To summarize, we have an economy close to full capacity, in which inflation is already at reasonably high levels, and in which it is not clear that price increases have slowed down the "robust growth" ---above trend--- we have been experiencing in the past three years.

Before jumping to conclusions about the future course of monetary policy, we should think about policy so far. The Fed has been increasing rates for a while, and given the lags with which monetary policy affects aggregate demand, it's not so obvious that further increases are needed. One has to weigh two risks: (i) slowing down the economy by increasing rates if they are not needed vs. (ii) letting inflation increase by not raising rates. Even disregarding speculations about credibility, a new chairman, and similar arguments advanced by the press, with the unemployment rate so low, the Fed can afford raising the target federal funds rate by a quarter point (to 5.25%) at the next meeting and my guess it's that this is what they will do.

Tuesday, June 06, 2006

Business Cycles and Large vs. Small Cap Performance

In the past 5 years, the Russel 2000, a yardstick for small-stock performance, is up more than 40%, while the Dow Jones, which tracks 30 of the nation's biggest public companies, has been about flat (read Diya Gullapalli's article on the June 5 WSJ Mutual Funds Report).

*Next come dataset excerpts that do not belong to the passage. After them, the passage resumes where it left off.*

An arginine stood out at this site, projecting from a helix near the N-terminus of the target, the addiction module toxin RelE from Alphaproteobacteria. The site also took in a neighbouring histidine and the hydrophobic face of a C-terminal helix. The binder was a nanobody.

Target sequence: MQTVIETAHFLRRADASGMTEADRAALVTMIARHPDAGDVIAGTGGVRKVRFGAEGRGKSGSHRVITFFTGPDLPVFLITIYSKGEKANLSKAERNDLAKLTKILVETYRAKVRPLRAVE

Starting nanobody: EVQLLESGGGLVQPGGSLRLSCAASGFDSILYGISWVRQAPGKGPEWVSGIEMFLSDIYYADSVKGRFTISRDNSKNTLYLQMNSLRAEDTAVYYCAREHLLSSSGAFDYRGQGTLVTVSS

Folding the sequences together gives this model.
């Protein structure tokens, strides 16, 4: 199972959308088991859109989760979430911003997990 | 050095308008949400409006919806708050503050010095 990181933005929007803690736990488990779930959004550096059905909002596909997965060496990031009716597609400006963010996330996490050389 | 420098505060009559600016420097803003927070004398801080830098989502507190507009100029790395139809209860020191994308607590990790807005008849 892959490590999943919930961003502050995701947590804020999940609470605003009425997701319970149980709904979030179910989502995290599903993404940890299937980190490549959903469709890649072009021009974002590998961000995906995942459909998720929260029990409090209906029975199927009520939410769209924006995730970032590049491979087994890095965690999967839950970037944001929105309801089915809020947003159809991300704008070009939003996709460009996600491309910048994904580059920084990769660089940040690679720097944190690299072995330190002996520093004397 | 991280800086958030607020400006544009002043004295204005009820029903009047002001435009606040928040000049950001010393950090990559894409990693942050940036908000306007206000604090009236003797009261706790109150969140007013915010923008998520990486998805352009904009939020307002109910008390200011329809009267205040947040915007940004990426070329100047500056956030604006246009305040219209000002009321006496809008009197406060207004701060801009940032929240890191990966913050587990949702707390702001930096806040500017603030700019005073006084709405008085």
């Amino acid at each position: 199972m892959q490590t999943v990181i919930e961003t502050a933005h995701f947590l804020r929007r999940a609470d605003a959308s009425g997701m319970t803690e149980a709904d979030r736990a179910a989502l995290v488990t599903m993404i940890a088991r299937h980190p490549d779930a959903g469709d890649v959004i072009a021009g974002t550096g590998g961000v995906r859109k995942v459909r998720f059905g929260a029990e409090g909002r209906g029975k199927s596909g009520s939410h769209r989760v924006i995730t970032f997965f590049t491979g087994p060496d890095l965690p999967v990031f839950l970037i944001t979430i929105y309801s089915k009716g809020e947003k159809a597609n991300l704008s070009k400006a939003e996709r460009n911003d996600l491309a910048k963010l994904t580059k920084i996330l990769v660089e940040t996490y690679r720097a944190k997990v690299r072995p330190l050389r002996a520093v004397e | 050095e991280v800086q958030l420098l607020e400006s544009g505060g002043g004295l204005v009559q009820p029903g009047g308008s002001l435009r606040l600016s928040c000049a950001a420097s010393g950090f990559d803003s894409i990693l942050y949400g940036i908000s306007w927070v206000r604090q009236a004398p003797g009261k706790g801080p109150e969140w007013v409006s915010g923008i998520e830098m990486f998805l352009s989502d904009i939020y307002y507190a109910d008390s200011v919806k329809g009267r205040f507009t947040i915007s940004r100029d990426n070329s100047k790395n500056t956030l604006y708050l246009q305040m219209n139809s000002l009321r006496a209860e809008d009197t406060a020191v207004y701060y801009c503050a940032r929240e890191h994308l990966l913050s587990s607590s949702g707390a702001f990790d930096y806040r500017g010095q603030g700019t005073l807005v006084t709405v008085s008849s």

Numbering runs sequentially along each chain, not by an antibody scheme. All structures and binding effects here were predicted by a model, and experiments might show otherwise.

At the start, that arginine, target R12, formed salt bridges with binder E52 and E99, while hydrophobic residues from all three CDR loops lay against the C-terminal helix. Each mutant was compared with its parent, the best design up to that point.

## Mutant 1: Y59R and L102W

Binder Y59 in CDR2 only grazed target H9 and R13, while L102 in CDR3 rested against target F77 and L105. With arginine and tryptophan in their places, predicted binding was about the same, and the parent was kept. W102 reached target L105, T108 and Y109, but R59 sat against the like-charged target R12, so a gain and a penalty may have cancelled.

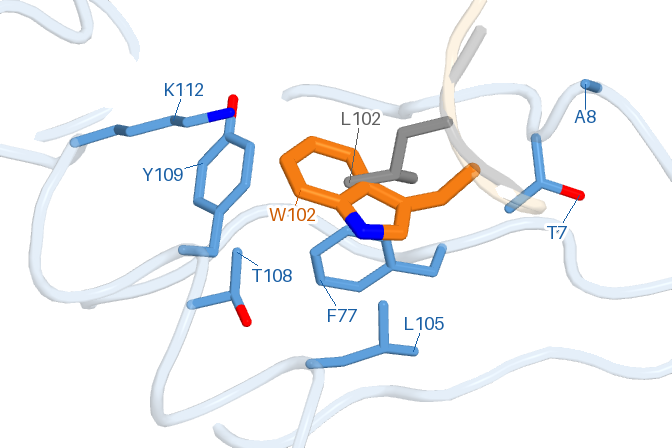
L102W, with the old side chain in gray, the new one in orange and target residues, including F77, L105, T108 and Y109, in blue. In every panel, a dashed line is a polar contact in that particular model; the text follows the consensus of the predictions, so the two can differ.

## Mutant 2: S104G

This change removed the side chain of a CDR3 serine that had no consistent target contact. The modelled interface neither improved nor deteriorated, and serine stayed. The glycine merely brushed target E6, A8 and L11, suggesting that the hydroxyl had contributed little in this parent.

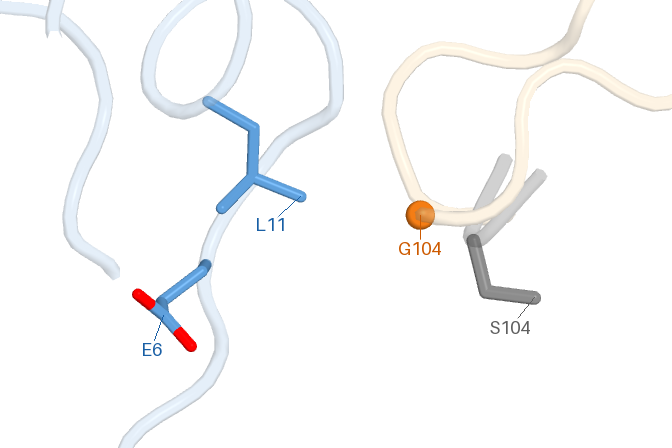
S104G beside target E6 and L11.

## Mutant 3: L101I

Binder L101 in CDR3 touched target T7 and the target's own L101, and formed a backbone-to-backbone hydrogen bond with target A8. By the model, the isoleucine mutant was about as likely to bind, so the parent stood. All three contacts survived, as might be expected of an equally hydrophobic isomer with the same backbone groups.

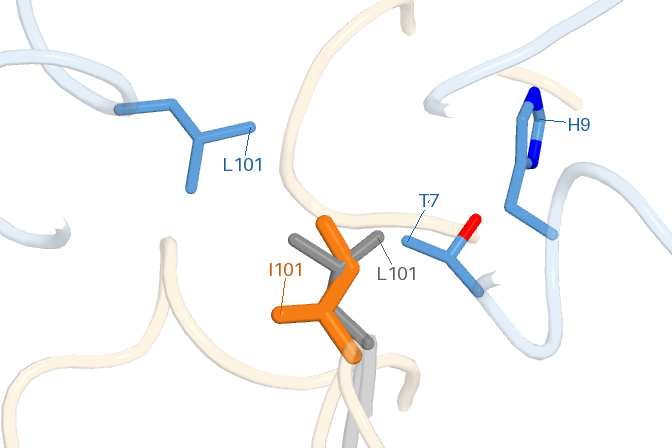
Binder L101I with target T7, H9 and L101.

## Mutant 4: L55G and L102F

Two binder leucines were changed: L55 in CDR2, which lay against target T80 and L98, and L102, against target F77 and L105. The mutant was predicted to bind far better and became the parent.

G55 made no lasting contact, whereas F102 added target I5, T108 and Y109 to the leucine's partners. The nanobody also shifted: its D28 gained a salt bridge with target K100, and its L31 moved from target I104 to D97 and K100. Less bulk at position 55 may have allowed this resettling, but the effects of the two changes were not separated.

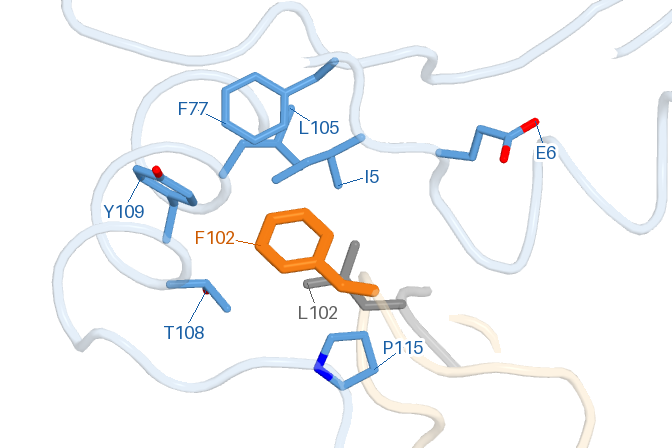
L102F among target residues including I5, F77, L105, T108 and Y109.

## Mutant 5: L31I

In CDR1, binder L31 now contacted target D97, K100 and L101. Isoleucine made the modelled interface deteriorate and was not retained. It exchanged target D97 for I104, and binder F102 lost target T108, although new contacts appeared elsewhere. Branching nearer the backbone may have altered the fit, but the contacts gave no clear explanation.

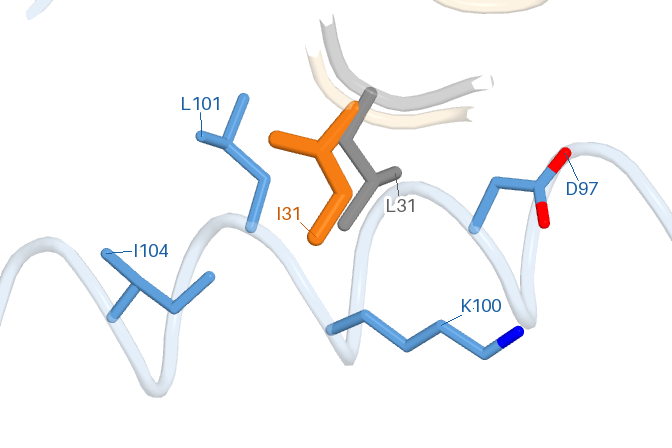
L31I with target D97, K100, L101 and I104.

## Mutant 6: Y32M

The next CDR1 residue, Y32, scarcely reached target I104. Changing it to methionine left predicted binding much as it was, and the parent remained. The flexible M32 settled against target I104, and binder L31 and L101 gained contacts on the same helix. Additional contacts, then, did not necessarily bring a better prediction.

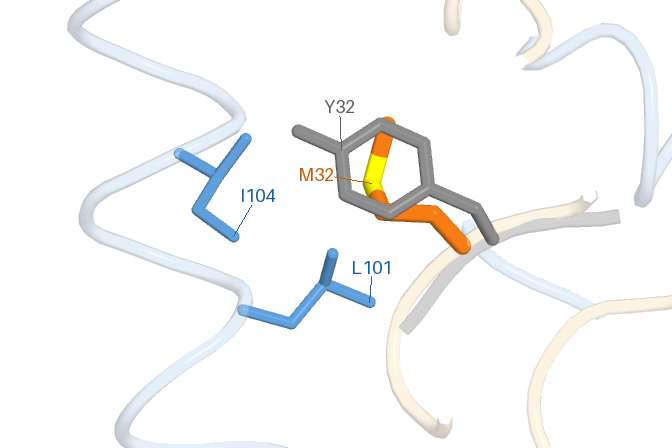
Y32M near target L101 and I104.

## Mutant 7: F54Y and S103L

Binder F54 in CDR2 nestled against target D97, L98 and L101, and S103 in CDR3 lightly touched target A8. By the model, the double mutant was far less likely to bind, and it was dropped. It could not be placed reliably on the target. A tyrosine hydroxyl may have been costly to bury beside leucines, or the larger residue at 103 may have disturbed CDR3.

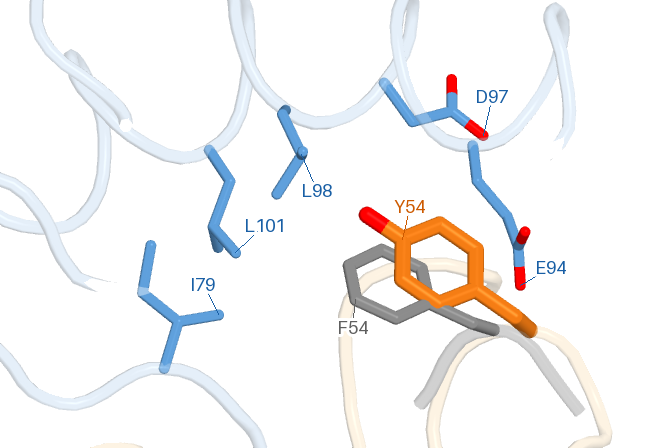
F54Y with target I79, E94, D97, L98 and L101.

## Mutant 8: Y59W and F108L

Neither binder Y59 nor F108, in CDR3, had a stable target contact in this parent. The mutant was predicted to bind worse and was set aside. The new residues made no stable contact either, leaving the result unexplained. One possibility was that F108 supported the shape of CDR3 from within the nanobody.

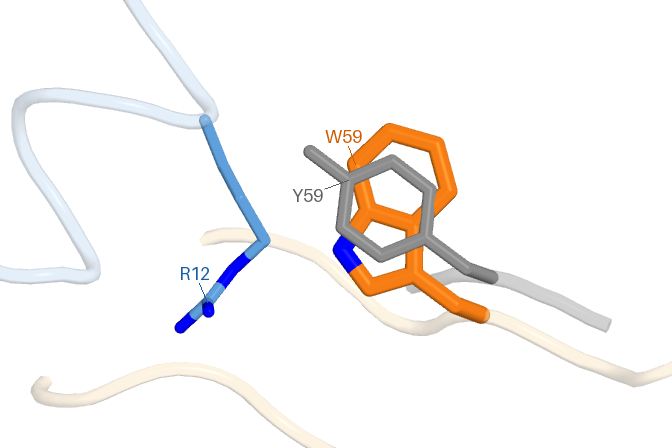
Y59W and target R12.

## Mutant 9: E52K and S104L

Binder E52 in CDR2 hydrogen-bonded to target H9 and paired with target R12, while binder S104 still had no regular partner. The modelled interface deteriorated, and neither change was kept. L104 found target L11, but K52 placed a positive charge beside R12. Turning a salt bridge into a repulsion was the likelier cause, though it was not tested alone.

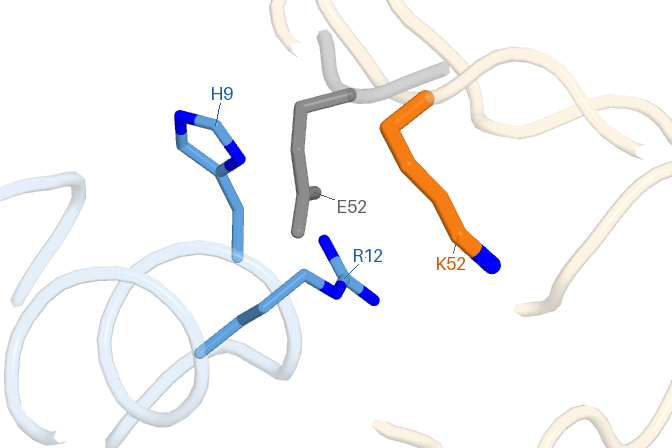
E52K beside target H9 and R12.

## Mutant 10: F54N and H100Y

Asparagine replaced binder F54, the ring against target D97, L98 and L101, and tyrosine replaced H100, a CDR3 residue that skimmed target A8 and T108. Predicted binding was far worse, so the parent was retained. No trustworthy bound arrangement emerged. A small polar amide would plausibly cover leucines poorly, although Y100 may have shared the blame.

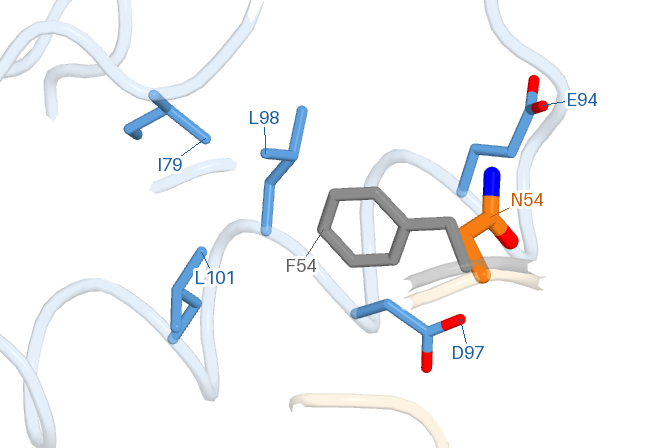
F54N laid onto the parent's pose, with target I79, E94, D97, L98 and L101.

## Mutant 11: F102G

There appears to be cycles of performances between the two classes of stocks in the data. Large cap stocks tend to outperform small caps during periods of slow growth or recessions, and small caps outperform large caps when the economy is rebounding from a recession and its growth is greater than usual.

The argument for these cycles seems to be based on the fact that prices and revenues of small cap companies are more susceptible to business cycles than prices and revenues of large companies. A cited reason for this is that large companies enjoy economies of scale.

Another reason for this apparent performance is that small cap companies are usually companies with potentially fast growing profits and revenues. But growth prospects are uncertain and hard to estimate, and changes in growth prospects have large effects on stock prices. Thus, during economic contractions, when uncertainty about economic prospects is higher, small caps may take a bigger hit.

How can this be useful to investors? Given these cycles, the answer is obvious, one should invest in small cap funds or companies in expansions and in large cap funds or companies in contractions. Investors can take advantage of this strategy to the extent that we can predict expansions/contractions. Notice though the market would try to undo this profitable strategy with price changes: Prices of small caps would increase right at the beginning of an expansion, thus eliminating future capital gains. Under this hypothesis then, only unpredictable components of business cycles are responsible for the performance cycles. Thus, there is no way to take advantage of the performance cycles: small caps are simply a riskier investment opportunity.

According to this view, small caps should earn a greater long-run return relative to large caps, in compensation for the extra risk. This is indeed the case in the US, where in the last 80 years or so small caps have outperformed large caps.

Notice this type of "efficient market" type of analysis is based on two testable implications: that small companies profits are more strongly procyclical, and that their prices react to changes in expected growth prospects of the company. I am not sure we have direct and convincing evidence on these.